Wie heute üblich, geschieht es nun auch beim Lesen: Es gilt, den AGBs zuzustimmen. Thomas Rackwitz stellt sie seinem neuen Gedichtband voran. Natürlich in lyrischer Form. Und man sollte sie nicht überlesen oder ihnen mechanisch zustimmen, wie wir es im Alltag mit den ABGs meistens tun. Zwei Passus schienen besonders bedenkenswert: Wer sich weigert, »diese zeile zu lesen«, bekennt sich schuldig, »ein verräter des gedichts zu sein«, während man mit dem Lesen dem Gedicht »ein Aufenthaltsrecht im Kopf« gewährt.

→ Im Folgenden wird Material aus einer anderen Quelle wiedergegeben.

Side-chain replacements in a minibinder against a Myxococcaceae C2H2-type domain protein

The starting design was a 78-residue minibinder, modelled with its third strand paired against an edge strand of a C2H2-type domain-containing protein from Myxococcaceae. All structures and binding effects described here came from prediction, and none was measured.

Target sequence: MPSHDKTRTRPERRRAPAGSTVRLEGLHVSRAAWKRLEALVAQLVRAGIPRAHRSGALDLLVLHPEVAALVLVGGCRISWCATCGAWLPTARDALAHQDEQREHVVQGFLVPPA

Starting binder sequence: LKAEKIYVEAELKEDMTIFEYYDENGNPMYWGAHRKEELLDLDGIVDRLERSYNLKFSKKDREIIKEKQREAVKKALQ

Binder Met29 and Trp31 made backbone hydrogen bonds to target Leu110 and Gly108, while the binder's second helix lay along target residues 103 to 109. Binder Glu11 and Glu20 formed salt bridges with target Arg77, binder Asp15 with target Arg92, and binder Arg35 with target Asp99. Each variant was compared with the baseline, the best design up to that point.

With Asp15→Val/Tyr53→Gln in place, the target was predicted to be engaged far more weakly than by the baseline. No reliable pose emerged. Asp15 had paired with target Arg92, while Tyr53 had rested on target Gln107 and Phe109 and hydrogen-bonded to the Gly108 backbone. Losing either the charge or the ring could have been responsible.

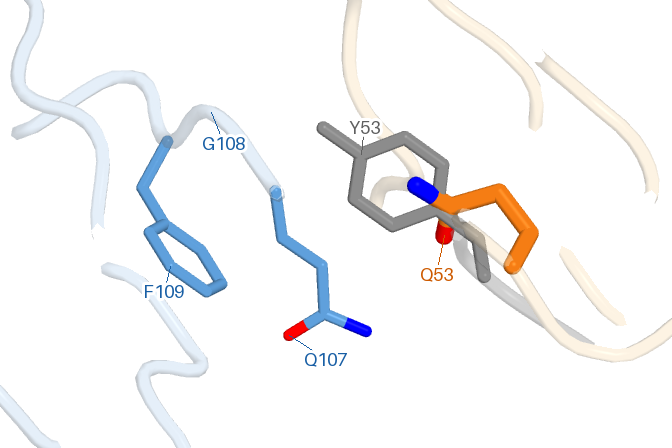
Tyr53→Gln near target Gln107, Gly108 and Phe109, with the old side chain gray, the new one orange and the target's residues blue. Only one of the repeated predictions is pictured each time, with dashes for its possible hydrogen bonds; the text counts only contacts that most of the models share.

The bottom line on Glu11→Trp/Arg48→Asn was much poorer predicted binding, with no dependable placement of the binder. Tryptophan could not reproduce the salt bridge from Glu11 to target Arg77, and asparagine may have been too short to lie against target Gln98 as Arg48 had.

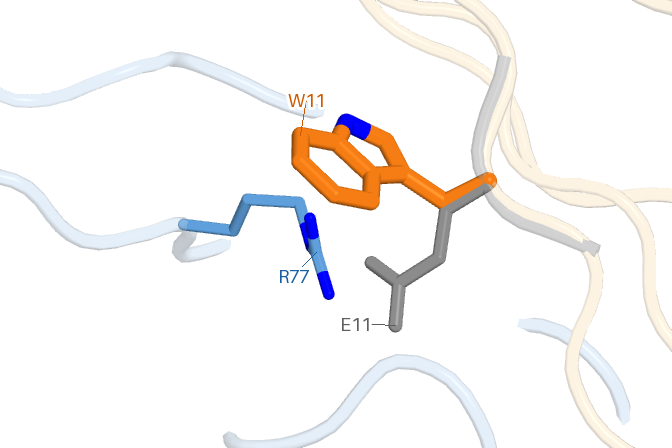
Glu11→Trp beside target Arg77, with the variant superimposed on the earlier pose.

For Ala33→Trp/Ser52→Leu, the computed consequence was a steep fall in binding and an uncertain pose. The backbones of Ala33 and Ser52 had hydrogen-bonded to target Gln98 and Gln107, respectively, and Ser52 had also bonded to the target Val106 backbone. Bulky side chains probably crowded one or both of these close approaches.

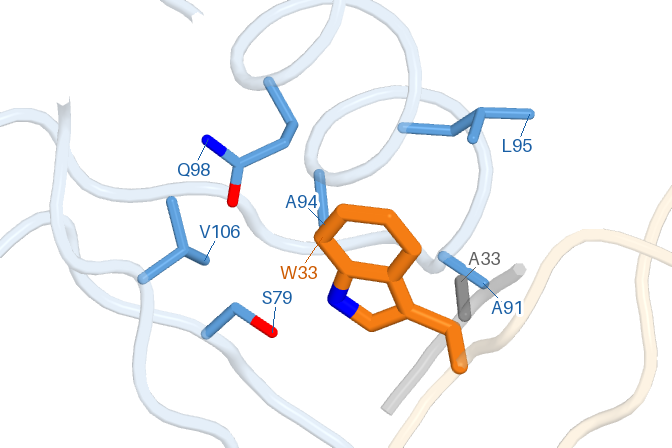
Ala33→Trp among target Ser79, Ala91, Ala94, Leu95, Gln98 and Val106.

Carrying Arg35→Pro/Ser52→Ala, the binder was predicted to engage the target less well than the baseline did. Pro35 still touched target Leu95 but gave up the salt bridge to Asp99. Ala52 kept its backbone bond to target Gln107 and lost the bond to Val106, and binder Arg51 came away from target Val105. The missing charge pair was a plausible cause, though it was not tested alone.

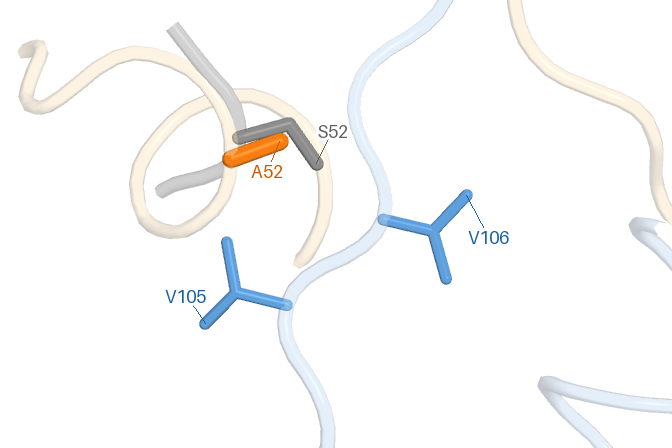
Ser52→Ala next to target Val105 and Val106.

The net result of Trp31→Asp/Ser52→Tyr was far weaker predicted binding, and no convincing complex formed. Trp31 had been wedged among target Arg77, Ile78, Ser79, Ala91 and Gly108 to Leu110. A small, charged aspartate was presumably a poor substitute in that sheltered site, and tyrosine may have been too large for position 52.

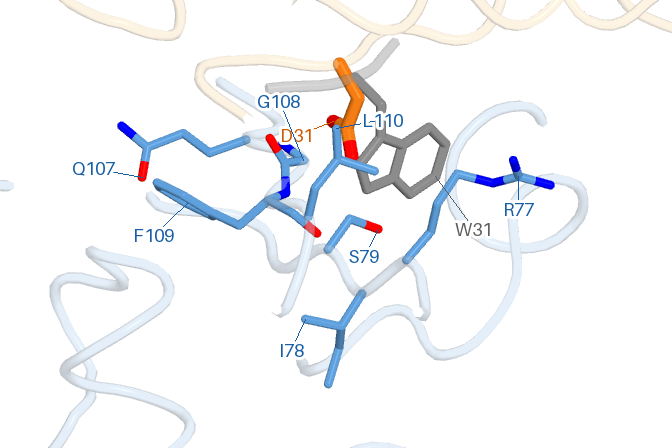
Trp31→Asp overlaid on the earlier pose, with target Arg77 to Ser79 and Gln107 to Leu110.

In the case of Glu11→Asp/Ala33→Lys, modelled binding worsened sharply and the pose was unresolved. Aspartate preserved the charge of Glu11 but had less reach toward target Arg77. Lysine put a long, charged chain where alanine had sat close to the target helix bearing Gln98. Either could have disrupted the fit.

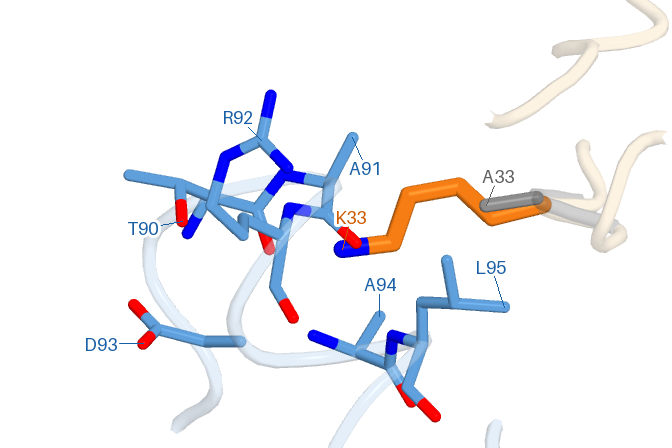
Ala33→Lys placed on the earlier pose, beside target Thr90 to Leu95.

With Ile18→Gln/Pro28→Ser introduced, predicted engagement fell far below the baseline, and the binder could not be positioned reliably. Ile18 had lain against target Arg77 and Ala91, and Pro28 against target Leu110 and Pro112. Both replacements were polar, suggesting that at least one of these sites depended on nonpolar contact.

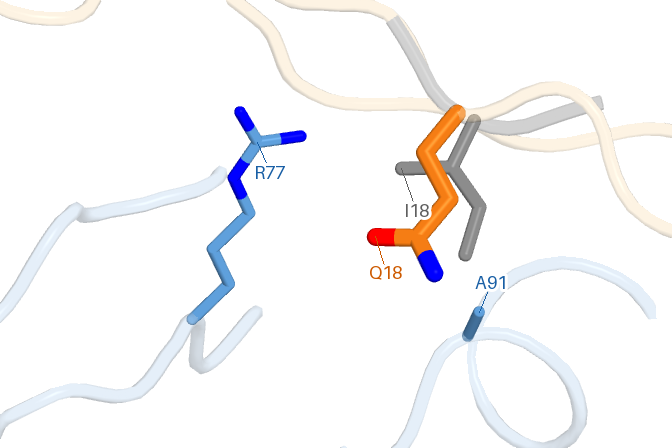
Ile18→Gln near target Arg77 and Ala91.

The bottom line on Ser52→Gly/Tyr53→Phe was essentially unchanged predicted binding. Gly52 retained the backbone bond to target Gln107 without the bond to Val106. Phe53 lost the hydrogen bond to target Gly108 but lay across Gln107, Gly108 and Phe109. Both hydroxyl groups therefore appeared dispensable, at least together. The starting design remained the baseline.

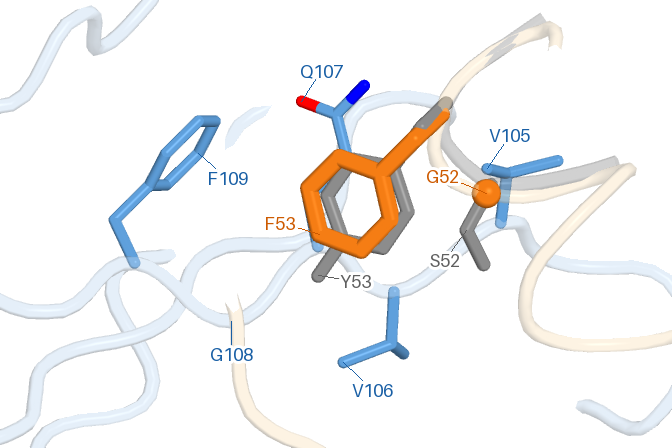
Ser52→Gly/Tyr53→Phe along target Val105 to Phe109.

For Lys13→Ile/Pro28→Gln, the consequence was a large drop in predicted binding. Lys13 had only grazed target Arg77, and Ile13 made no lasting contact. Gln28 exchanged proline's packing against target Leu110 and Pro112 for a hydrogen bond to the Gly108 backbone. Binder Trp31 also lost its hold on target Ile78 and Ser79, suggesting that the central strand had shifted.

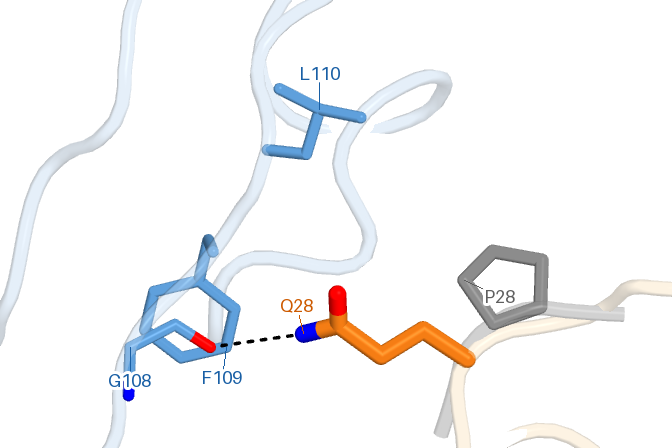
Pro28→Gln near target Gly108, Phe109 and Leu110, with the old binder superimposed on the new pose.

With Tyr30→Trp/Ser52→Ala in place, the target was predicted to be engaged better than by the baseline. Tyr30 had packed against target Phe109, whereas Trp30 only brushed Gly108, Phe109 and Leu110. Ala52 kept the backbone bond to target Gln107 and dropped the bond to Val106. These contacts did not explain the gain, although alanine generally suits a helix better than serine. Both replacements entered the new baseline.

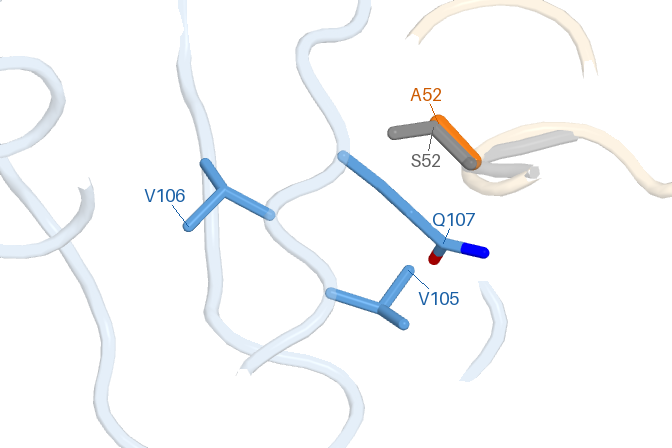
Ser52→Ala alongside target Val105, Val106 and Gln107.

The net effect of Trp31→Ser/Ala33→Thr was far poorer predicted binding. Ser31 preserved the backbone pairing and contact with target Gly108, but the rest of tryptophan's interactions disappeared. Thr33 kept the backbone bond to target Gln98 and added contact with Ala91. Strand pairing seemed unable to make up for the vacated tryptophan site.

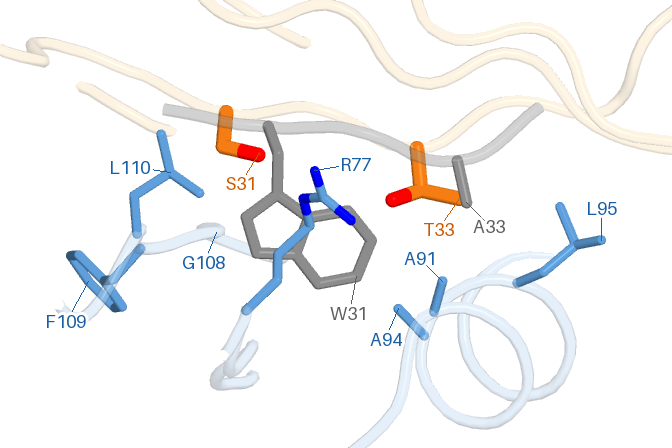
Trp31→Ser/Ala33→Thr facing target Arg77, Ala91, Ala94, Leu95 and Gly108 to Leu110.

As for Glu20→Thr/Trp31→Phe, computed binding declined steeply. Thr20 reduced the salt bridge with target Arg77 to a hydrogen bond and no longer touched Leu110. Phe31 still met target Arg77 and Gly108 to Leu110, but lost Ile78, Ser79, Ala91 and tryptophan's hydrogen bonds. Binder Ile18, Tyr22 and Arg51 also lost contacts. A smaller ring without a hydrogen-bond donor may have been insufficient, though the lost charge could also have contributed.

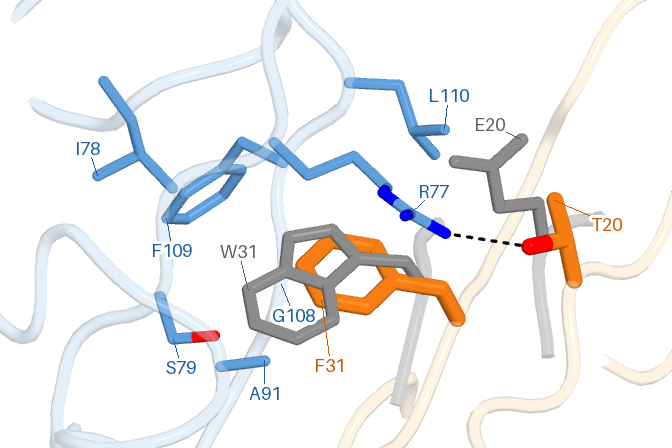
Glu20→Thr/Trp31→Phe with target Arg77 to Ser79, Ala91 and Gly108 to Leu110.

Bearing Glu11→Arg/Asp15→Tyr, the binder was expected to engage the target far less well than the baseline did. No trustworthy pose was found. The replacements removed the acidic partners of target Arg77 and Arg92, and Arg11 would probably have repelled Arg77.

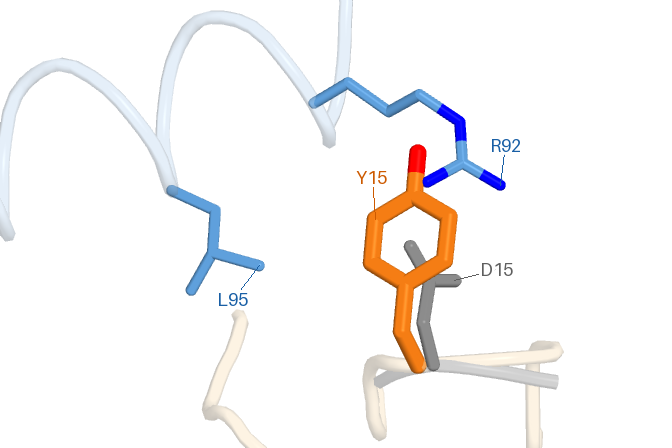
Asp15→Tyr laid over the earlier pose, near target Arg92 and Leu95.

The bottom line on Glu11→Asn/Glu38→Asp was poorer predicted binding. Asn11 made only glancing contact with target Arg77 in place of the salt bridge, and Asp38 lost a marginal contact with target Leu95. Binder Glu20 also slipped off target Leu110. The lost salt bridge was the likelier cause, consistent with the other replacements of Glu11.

Wer keine Gedichte mehr lernen muss, bewilligt in der Tat das Bleiberecht. Es sei betont, dass man einigen Gedichten dieses begeistert einräumt, manche scheinen sich selbst dagegen zu sperren, und wenigen will ich es nicht zugestehen. Drei sind es, die ich sogar auswendig lernen würde, damit sie bei mir sind und bleiben. Nämlich erstens: »DIE NACHT IN DER VATER SICH ERHÄNGTE«, zweitens »BLANKENBURGER WILDNIS« und drittens »DER BESUCHER«. Das erste ist wie eine Erzählung in Gedichtform, sprachkarge Poesie von hoher Güte und Intensität. Man müsste schon recht hartgesotten sein, um davon unberührt zu bleiben. Das zweite ist »rackwitztypisch«, es kommt flachsend daher, und es ist doch von bitterem Ernst: »in blankenburg beginnt der wilde westen. statt pferde werden löwen aufgesattelt.« Die damalige Kreisstadt wurde 1945 der britischen Besatzungszone zugeordnet, dann auf Grund der geografischen Gegebenheiten doch der sowjetischen zugeschlagen. Die welfische Vergangenheit im Zeichen des Löwen – »die löwenkacke stinkt beträchtlich« – ist allgegenwärtig. Als jemand, der öfter in der Stadt zu Gast ist, fand ich sie trefflich beschrieben: »die bürgerwehren patrouillieren nächtlich«. Nicht jedem wird dies behagen, aber eigentlich sollte man froh sein, dass solche Befunde ausgesprochen werden, siehe die eingangs erwähnten AGBs. Das dritte Werk mit Anspruch auf Bleiberecht ist DER BESUCHER. Der ist übrigens der Tod, der seinen Gastgeber um schwarzen Tee bittet und das nur dato geltende Angebot macht: »gebrandet und unique dahinzuscheiden / und somit auch im totenreich zu glänzen«. Hölderlins Stiftungsgedanken, das Bleibende betreffend, sind unmodern geworden, »Branding« ist das Gebot der Stunde beim Abgang aus dieser Welt.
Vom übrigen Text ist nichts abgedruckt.